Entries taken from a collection
====================
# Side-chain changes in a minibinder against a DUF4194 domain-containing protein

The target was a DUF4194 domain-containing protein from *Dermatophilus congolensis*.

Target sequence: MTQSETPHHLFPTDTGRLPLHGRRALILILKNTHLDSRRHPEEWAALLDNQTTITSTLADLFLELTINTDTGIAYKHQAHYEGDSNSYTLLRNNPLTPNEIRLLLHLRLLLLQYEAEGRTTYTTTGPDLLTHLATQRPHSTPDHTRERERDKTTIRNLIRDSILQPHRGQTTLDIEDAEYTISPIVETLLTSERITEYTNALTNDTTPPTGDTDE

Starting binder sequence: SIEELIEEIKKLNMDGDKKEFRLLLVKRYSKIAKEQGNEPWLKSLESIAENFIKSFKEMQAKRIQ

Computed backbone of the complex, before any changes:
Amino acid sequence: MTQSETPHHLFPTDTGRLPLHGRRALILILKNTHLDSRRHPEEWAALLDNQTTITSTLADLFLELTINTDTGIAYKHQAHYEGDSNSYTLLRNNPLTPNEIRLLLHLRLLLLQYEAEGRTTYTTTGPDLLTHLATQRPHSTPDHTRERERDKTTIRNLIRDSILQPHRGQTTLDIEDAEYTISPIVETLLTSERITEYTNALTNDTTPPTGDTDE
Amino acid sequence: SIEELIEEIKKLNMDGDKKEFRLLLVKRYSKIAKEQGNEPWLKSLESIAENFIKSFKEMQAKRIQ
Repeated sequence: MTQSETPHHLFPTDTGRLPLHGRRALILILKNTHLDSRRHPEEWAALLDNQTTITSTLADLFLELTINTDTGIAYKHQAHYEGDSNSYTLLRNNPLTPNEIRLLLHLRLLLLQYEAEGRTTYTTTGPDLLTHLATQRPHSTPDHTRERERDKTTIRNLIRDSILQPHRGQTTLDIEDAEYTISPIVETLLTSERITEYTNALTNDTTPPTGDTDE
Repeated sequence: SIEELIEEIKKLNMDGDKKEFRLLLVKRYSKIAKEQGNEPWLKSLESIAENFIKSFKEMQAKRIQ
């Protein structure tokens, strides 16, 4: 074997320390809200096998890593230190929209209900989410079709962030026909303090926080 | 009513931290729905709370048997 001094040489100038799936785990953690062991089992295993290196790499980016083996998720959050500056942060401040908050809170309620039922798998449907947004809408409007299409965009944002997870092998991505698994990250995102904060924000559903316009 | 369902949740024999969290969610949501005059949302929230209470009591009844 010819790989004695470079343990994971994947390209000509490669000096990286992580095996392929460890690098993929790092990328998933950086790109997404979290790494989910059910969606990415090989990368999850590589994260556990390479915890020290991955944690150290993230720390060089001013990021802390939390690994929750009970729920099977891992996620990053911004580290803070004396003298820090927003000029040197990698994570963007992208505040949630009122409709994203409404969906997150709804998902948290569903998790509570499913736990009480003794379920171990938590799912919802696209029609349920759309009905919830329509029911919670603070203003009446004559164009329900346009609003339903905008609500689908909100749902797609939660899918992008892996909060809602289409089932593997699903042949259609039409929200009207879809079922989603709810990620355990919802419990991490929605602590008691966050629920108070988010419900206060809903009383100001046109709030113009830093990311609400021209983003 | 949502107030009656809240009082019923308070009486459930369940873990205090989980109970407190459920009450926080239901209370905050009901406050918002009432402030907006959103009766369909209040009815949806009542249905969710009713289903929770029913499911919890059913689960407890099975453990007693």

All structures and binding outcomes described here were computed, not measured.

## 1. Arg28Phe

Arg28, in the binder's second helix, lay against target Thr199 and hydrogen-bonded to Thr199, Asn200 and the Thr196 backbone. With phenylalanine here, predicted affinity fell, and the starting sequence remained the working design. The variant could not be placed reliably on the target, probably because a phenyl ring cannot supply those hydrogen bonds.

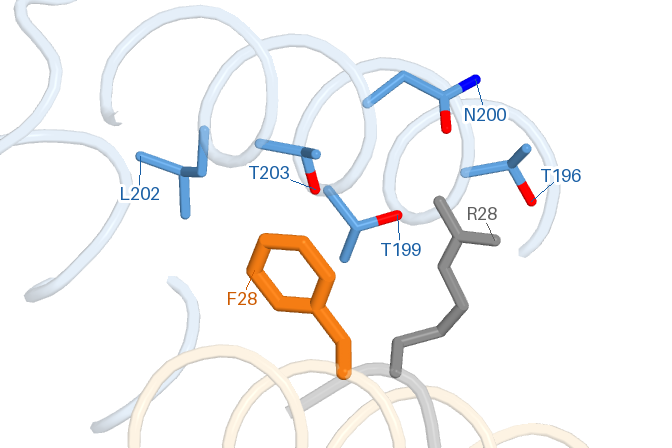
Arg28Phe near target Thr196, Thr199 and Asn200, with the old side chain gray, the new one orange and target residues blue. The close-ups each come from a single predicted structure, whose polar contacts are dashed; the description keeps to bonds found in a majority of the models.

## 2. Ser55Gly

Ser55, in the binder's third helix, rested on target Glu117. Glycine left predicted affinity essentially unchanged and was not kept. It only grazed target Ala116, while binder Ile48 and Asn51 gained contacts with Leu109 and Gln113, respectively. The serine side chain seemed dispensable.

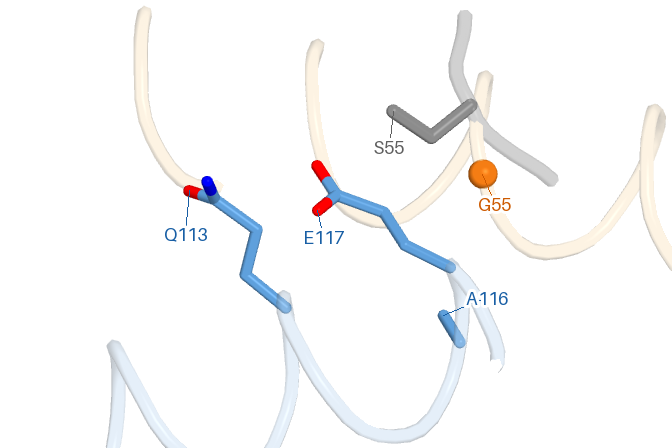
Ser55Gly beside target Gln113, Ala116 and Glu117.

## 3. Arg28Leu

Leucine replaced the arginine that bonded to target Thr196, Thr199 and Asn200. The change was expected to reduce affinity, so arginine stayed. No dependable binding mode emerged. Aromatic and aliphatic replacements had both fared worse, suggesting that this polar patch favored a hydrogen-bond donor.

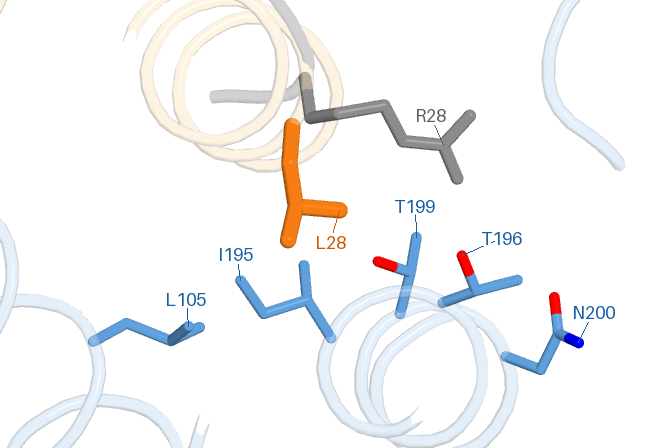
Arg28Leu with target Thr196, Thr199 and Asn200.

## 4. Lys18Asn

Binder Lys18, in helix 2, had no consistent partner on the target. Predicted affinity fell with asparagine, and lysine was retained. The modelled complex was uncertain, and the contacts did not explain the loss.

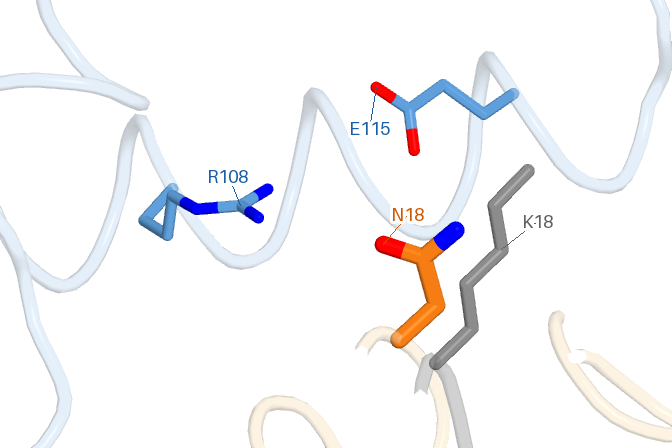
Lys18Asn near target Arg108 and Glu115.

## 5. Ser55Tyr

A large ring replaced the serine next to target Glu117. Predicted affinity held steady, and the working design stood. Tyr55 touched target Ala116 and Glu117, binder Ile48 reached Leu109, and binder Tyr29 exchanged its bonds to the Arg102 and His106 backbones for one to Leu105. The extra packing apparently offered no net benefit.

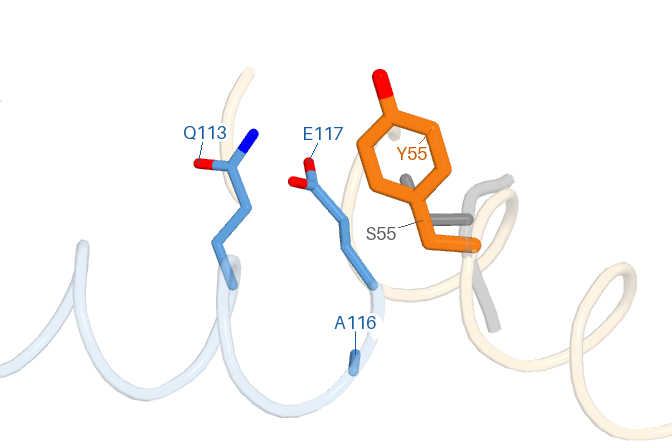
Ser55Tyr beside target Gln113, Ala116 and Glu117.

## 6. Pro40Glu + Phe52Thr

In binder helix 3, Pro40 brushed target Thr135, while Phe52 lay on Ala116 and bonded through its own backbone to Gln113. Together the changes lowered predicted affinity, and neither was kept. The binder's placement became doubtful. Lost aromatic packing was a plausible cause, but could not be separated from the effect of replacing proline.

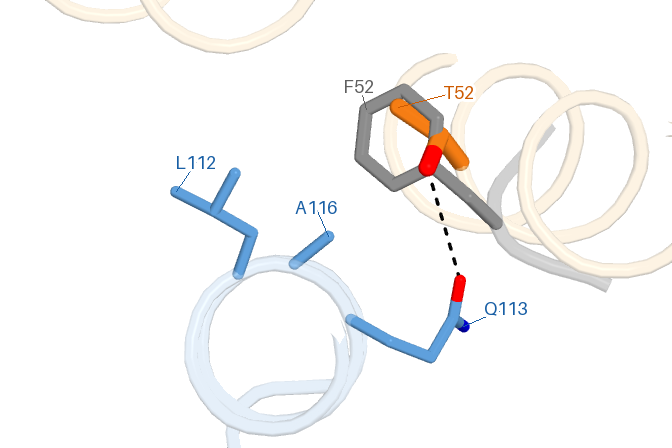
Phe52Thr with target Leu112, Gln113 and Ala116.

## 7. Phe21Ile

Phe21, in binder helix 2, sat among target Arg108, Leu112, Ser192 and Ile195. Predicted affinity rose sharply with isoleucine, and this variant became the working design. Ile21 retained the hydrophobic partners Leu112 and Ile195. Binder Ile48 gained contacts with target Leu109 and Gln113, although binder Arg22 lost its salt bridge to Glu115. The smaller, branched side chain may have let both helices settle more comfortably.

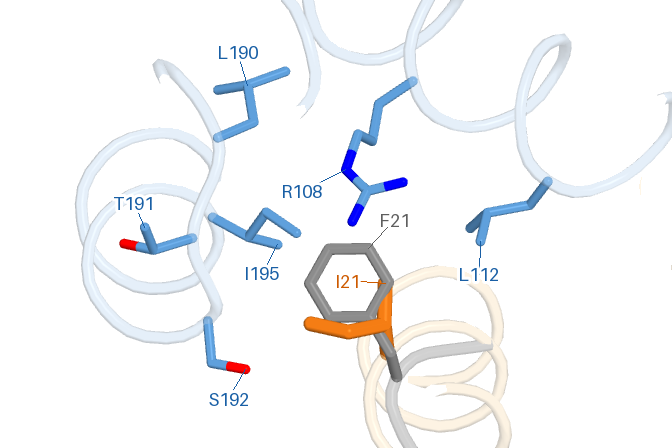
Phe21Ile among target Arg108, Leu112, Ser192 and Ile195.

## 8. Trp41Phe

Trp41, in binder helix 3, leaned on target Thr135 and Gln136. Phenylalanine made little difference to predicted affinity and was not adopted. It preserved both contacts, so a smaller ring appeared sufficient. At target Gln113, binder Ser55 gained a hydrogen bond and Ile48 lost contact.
====================
▶ **Exercise requirements**
Starting with the top line, write out all the data above exactly; keep the pictures out.

▶ **Solved problem**
# Side-chain changes in a minibinder against a DUF4194 domain-containing protein

The target was a DUF4194 domain-containing protein from *Dermatophilus congolensis*.

Target sequence: MTQSETPHHLFPTDTGRLPLHGRRALILILKNTHLDSRRHPEEWAALLDNQTTITSTLADLFLELTINTDTGIAYKHQAHYEGDSNSYTLLRNNPLTPNEIRLLLHLRLLLLQYEAEGRTTYTTTGPDLLTHLATQRPHSTPDHTRERERDKTTIRNLIRDSILQPHRGQTTLDIEDAEYTISPIVETLLTSERITEYTNALTNDTTPPTGDTDE

Starting binder sequence: SIEELIEEIKKLNMDGDKKEFRLLLVKRYSKIAKEQGNEPWLKSLESIAENFIKSFKEMQAKRIQ

Computed backbone of the complex, before any changes:
Amino acid sequence: MTQSETPHHLFPTDTGRLPLHGRRALILILKNTHLDSRRHPEEWAALLDNQTTITSTLADLFLELTINTDTGIAYKHQAHYEGDSNSYTLLRNNPLTPNEIRLLLHLRLLLLQYEAEGRTTYTTTGPDLLTHLATQRPHSTPDHTRERERDKTTIRNLIRDSILQPHRGQTTLDIEDAEYTISPIVETLLTSERITEYTNALTNDTTPPTGDTDE
Amino acid sequence: SIEELIEEIKKLNMDGDKKEFRLLLVKRYSKIAKEQGNEPWLKSLESIAENFIKSFKEMQAKRIQ
Repeated sequence: MTQSETPHHLFPTDTGRLPLHGRRALILILKNTHLDSRRHPEEWAALLDNQTTITSTLADLFLELTINTDTGIAYKHQAHYEGDSNSYTLLRNNPLTPNEIRLLLHLRLLLLQYEAEGRTTYTTTGPDLLTHLATQRPHSTPDHTRERERDKTTIRNLIRDSILQPHRGQTTLDIEDAEYTISPIVETLLTSERITEYTNALTNDTTPPTGDTDE
Repeated sequence: SIEELIEEIKKLNMDGDKKEFRLLLVKRYSKIAKEQGNEPWLKSLESIAENFIKSFKEMQAKRIQ
């Protein structure tokens, strides 16, 4: 074997320390809200096998890593230190929209209900989410079709962030026909303090926080 | 009513931290729905709370048997 001094040489100038799936785990953690062991089992295993290196790499980016083996998720959050500056942060401040908050809170309620039922798998449907947004809408409007299409965009944002997870092998991505698994990250995102904060924000559903316009 | 369902949740024999969290969610949501005059949302929230209470009591009844 010819790989004695470079343990994971994947390209000509490669000096990286992580095996392929460890690098993929790092990328998933950086790109997404979290790494989910059910969606990415090989990368999850590589994260556990390479915890020290991955944690150290993230720390060089001013990021802390939390690994929750009970729920099977891992996620990053911004580290803070004396003298820090927003000029040197990698994570963007992208505040949630009122409709994203409404969906997150709804998902948290569903998790509570499913736990009480003794379920171990938590799912919802696209029609349920759309009905919830329509029911919670603070203003009446004559164009329900346009609003339903905008609500689908909100749902797609939660899918992008892996909060809602289409089932593997699903042949259609039409929200009207879809079922989603709810990620355990919802419990991490929605602590008691966050629920108070988010419900206060809903009383100001046109709030113009830093990311609400021209983003 | 949502107030009656809240009082019923308070009486459930369940873990205090989980109970407190459920009450926080239901209370905050009901406050918002009432402030907006959103009766369909209040009815949806009542249905969710009713289903929770029913499911919890059913689960407890099975453990007693």

All structures and binding outcomes described here were computed, not measured.

## 1. Arg28Phe

Arg28, in the binder's second helix, lay against target Thr199 and hydrogen-bonded to Thr199, Asn200 and the Thr196 backbone. With phenylalanine here, predicted affinity fell, and the starting sequence remained the working design. The variant could not be placed reliably on the target, probably because a phenyl ring cannot supply those hydrogen bonds.

Arg28Phe near target Thr196, Thr199 and Asn200, with the old side chain gray, the new one orange and target residues blue. The close-ups each come from a single predicted structure, whose polar contacts are dashed; the description keeps to bonds found in a majority of the models.

## 2. Ser55Gly

Ser55, in the binder's third helix, rested on target Glu117. Glycine left predicted affinity essentially unchanged and was not kept. It only grazed target Ala116, while binder Ile48 and Asn51 gained contacts with Leu109 and Gln113, respectively. The serine side chain seemed dispensable.

Ser55Gly beside target Gln113, Ala116 and Glu117.

## 3. Arg28Leu

Leucine replaced the arginine that bonded to target Thr196, Thr199 and Asn200. The change was expected to reduce affinity, so arginine stayed. No dependable binding mode emerged. Aromatic and aliphatic replacements had both fared worse, suggesting that this polar patch favored a hydrogen-bond donor.

Arg28Leu with target Thr196, Thr199 and Asn200.

## 4. Lys18Asn

Binder Lys18, in helix 2, had no consistent partner on the target. Predicted affinity fell with asparagine, and lysine was retained. The modelled complex was uncertain, and the contacts did not explain the loss.

Lys18Asn near target Arg108 and Glu115.

## 5. Ser55Tyr

A large ring replaced the serine next to target Glu117. Predicted affinity held steady, and the working design stood. Tyr55 touched target Ala116 and Glu117, binder Ile48 reached Leu109, and binder Tyr29 exchanged its bonds to the Arg102 and His106 backbones for one to Leu105. The extra packing apparently offered no net benefit.

Ser55Tyr beside target Gln113, Ala116 and Glu117.

## 6. Pro40Glu + Phe52Thr

In binder helix 3, Pro40 brushed target Thr135, while Phe52 lay on Ala116 and bonded through its own backbone to Gln113. Together the changes lowered predicted affinity, and neither was kept. The binder's placement became doubtful. Lost aromatic packing was a plausible cause, but could not be separated from the effect of replacing proline.

Phe52Thr with target Leu112, Gln113 and Ala116.

## 7. Phe21Ile

Phe21, in binder helix 2, sat among target Arg108, Leu112, Ser192 and Ile195. Predicted affinity rose sharply with isoleucine, and this variant became the working design. Ile21 retained the hydrophobic partners Leu112 and Ile195. Binder Ile48 gained contacts with target Leu109 and Gln113, although binder Arg22 lost its salt bridge to Glu115. The smaller, branched side chain may have let both helices settle more comfortably.

Phe21Ile among target Arg108, Leu112, Ser192 and Ile195.

## 8. Trp41Phe

Trp41, in binder helix 3, leaned on target Thr135 and Gln136. Phenylalanine made little difference to predicted affinity and was not adopted. It preserved both contacts, so a smaller ring appeared sufficient. At target Gln113, binder Ser55 gained a hydrogen bond and Ile48 lost contact.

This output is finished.